HEH HUH… No, no, dude, dude, dude… don’t listen to them. I’m telling you, heh, it’s not in your best interests. Now hold still… HEH, HUH, HEH…
Just then, the car that drove by three months earlier going in one direction – assumedly toward the ancient Eastern Slavic capital of Kyiv, seat of the famous Kyiv Poster all-English newspaper (and Internet version paywall for its long-suffering readers) – drove by going the other way, The Half Guinea, mostly from Kyiv Unedited’s Checkout section, where he’d been keeping a low profile of late, thrust his V-shaped teeth out the window, yelling while shaking his fist, “Fucking Ferret!”
No sooner had that car zoomed by, another one carrying The Hunched Cornish followed hot on its tail. “God damn Ferret!”
But by now, Zebra was oblivious.
Hey, Mr. Rodent, he says, that feels pretty good.
Heh-heh, I don’t know what you’re talking about. HEH HUH…
Is that something I should know how to do once I get to the Kyiv Poster?

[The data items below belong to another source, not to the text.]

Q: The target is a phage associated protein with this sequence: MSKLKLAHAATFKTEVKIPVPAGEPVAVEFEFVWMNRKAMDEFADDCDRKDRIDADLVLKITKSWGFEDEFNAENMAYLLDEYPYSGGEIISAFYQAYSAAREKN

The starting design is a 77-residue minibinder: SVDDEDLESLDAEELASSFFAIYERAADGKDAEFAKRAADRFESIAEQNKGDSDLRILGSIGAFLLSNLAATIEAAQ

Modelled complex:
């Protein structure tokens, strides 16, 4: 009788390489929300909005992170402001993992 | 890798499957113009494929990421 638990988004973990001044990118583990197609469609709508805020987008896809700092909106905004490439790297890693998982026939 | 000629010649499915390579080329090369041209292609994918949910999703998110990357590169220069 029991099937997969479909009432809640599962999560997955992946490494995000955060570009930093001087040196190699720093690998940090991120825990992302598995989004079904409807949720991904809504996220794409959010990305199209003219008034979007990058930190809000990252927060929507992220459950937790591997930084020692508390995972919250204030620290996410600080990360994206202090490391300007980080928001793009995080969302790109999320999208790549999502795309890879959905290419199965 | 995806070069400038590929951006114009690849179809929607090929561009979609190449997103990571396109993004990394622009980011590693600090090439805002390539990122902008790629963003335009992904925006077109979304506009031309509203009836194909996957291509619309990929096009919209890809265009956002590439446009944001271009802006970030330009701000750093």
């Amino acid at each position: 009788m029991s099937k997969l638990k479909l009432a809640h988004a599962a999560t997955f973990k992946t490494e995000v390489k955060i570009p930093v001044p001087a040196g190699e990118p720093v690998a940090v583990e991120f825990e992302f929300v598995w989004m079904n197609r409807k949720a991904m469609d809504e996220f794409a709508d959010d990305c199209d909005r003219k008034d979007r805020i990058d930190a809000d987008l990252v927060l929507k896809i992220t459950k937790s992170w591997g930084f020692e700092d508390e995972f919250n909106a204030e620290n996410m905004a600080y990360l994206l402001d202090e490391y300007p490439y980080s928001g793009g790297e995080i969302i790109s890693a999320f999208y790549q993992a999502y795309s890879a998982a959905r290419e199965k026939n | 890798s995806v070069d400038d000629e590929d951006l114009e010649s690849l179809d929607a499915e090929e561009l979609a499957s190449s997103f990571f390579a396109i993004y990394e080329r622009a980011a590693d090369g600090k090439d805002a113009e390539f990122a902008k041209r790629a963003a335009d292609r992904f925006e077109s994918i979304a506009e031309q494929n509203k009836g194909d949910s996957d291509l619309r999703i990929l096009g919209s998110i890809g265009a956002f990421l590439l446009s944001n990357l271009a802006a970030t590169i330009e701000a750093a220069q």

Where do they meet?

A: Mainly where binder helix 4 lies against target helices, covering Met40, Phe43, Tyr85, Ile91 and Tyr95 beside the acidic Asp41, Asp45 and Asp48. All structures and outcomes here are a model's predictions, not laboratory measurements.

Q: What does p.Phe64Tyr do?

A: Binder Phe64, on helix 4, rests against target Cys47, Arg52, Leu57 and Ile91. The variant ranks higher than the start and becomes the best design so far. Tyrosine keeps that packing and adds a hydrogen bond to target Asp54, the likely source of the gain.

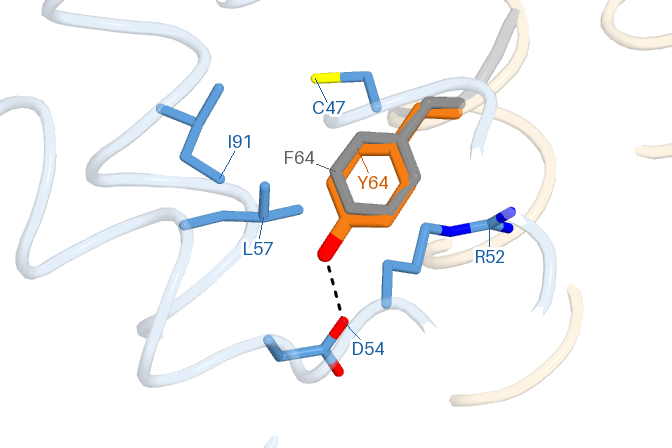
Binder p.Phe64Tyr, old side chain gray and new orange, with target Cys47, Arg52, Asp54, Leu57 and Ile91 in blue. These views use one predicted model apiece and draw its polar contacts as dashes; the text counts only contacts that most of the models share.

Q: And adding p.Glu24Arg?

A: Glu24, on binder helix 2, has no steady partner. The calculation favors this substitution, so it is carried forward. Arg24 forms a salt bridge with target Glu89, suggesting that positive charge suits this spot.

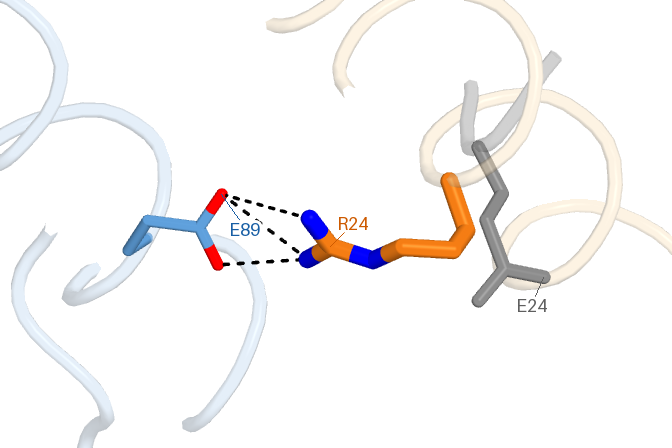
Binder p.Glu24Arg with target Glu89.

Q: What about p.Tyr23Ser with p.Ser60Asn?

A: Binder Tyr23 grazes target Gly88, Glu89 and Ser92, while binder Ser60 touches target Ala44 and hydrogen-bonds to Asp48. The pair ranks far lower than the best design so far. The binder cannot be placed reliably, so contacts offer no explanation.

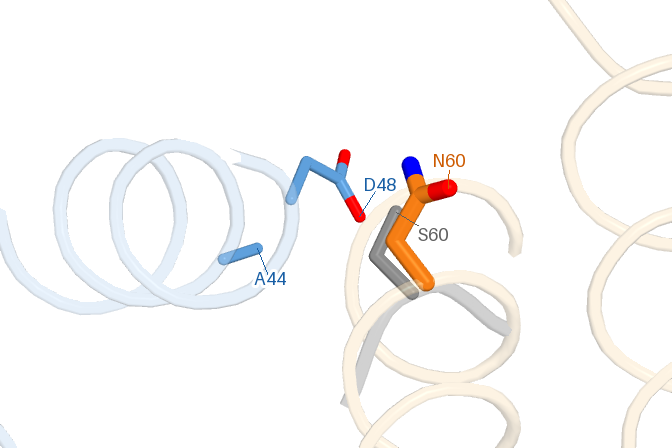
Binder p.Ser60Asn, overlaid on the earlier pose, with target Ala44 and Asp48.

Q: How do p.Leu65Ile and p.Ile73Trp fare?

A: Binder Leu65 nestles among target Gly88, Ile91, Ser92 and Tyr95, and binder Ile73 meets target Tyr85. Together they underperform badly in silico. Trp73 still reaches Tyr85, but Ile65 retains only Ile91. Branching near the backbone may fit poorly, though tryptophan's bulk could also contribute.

HUH HEH HUH… Ah, no, ah, yeah, ah, I don’t know, yeah, maybe, yeah, heh, except there, it’ll be a lot simpler. But don’t tell anybody I told you so. Heh-heh… HEH HUH HEH HUH…
Oh? And why is that, Rodent?
Heh-heh… The chief editor there – who’s job you’re going to take over (if you do everything just like I tell you – but not say I told you so) almost immediately after he hires you (in good faith no less, heh-heh-heh) – is so gullible, good-natured and naïve, he’s going to take one look at your stupid Zebra face and say to himself that he’s got himself one honest hard-working reliable loyal Zebra who’s never going to change his stripes and always give him the good editing support he so desperately needs. Heh-heh. With a chief editor like that, you can do anything behind his back, and he won’t know it until it’s too late!
They both laugh: Heh, heh, heh-heh-heh, ha ha, ho, ho, ho, ho, ha ha heh-heh-heh-heh…
Just then, Zebra spots Pony Boy, who looks like a near Diaspora relation, except without the stripes, plodding through the field of tall steppe grass one side of the yellow-bricked road, slowly and ponderously lolling his lowered head this way and that with a long detector-like pole clenched between his teeth.
I know him, says Zebra angrily. That’s Pony Boy, isn’t it, Mr. Rodent? Zebra becomes agitated, and furiously indignant, begins to shake all over.
Hold still – heh, heh, heh-heh-heh – I’m not finished yet…
Hey, Pony Boy, Zebra asks, highly annoyed and increasingly aggressive. What are you doing here?
Oh, I’ve just decided to take a long trot under the merciless noonday sun and in the choking dry dust-filled air away from the Kyiv Poster, back there in the big city where I work, making for myself a fruitful and promising English-language newsman career, to comb these ancient Cossack fields with my special news finder – right here in my mouth – to see if I can uncover some leads! Pony Boy neighs, quite self-satisfied with his uncharacteristic spunk, ingenuity and initiative, but then lifts his head in silent dignity, remembering that he is not only Ukrainian Diaspora, but an American.
No, I don’t like him at all, Zebra says, and in one explosive move, surprising for a zebra so fat and low to the ground, blows The Ferret right out of his ass…
Hey, you can’t do that to me – heh-heh-heh… I wasn’t finished yet!!! Heh, heh, heh, heeeeehh…!!!
…and with gritted zebra teeth leaps on and begins to stomp all over Pony Boy.
I don’t like you, I don’t like you, I don’t like you…
Ow, ouch, ooow, you’re hurting me, stop that, stop it, ooch, ouch ow ow, you just broke my news finder, ouch ow ow ow ooooowww…!!!